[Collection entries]
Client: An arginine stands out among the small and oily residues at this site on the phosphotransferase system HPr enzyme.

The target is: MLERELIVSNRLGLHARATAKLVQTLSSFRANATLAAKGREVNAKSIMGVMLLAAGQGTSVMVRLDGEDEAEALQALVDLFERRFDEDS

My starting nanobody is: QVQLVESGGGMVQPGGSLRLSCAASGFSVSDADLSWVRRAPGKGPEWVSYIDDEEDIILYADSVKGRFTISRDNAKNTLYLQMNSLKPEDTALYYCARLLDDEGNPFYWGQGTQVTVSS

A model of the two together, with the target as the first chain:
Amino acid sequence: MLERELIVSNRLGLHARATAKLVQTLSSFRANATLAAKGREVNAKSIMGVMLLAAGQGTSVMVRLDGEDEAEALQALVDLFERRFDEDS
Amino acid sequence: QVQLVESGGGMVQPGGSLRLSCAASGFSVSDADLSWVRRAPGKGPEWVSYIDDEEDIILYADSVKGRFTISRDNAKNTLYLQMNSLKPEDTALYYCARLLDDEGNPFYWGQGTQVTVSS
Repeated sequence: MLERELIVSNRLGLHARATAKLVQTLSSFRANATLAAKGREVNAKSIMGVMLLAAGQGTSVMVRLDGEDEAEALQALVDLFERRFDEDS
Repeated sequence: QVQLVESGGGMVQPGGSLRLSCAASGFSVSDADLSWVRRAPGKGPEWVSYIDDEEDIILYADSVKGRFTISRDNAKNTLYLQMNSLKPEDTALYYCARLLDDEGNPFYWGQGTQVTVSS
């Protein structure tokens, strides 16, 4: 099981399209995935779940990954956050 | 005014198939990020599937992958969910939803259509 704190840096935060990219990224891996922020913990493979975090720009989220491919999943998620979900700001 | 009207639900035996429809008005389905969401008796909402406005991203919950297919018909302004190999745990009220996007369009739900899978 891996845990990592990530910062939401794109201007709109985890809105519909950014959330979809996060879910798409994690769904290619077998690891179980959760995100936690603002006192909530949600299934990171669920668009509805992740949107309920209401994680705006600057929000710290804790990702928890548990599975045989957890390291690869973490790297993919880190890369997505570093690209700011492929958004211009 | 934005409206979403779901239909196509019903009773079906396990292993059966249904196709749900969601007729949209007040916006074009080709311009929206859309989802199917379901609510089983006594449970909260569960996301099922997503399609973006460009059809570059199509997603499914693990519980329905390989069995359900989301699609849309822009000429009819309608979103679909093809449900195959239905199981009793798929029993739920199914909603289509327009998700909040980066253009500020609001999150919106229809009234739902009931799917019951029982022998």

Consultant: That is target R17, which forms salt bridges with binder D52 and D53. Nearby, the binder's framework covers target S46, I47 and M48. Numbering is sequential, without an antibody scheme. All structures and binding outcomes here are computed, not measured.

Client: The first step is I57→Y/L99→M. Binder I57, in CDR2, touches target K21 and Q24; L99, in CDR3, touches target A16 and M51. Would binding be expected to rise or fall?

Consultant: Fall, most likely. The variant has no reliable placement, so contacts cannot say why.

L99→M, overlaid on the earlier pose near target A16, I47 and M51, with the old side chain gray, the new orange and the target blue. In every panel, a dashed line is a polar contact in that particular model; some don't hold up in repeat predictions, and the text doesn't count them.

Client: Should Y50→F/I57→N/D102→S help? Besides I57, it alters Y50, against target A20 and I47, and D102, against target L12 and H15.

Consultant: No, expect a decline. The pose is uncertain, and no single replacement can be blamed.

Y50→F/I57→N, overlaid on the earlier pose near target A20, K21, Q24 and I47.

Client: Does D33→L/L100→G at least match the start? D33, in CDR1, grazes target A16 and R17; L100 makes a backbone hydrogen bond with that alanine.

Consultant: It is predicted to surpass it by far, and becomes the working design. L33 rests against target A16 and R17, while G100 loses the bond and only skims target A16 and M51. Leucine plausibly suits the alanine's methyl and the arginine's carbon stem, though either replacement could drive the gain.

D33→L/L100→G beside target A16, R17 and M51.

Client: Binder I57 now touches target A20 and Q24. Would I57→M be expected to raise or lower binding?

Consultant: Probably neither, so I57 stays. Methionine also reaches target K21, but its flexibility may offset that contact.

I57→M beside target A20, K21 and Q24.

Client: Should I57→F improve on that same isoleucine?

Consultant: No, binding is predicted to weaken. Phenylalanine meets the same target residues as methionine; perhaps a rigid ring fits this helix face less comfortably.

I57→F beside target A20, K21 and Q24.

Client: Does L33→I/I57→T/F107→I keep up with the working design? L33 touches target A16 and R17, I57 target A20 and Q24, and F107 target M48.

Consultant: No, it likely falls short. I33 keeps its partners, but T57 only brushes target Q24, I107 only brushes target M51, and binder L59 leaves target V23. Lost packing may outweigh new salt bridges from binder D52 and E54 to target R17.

→ Instructions to follow: Copy each line in the entries above where "design" turns up.

→ Completed exercise:
Consultant: It is predicted to surpass it by far, and becomes the working design. L33 rests against target A16 and R17, while G100 loses the bond and only skims target A16 and M51. Leucine plausibly suits the alanine's methyl and the arginine's carbon stem, though either replacement could drive the gain.
Client: Does L33→I/I57→T/F107→I keep up with the working design? L33 touches target A16 and R17, I57 target A20 and Q24, and F107 target M48.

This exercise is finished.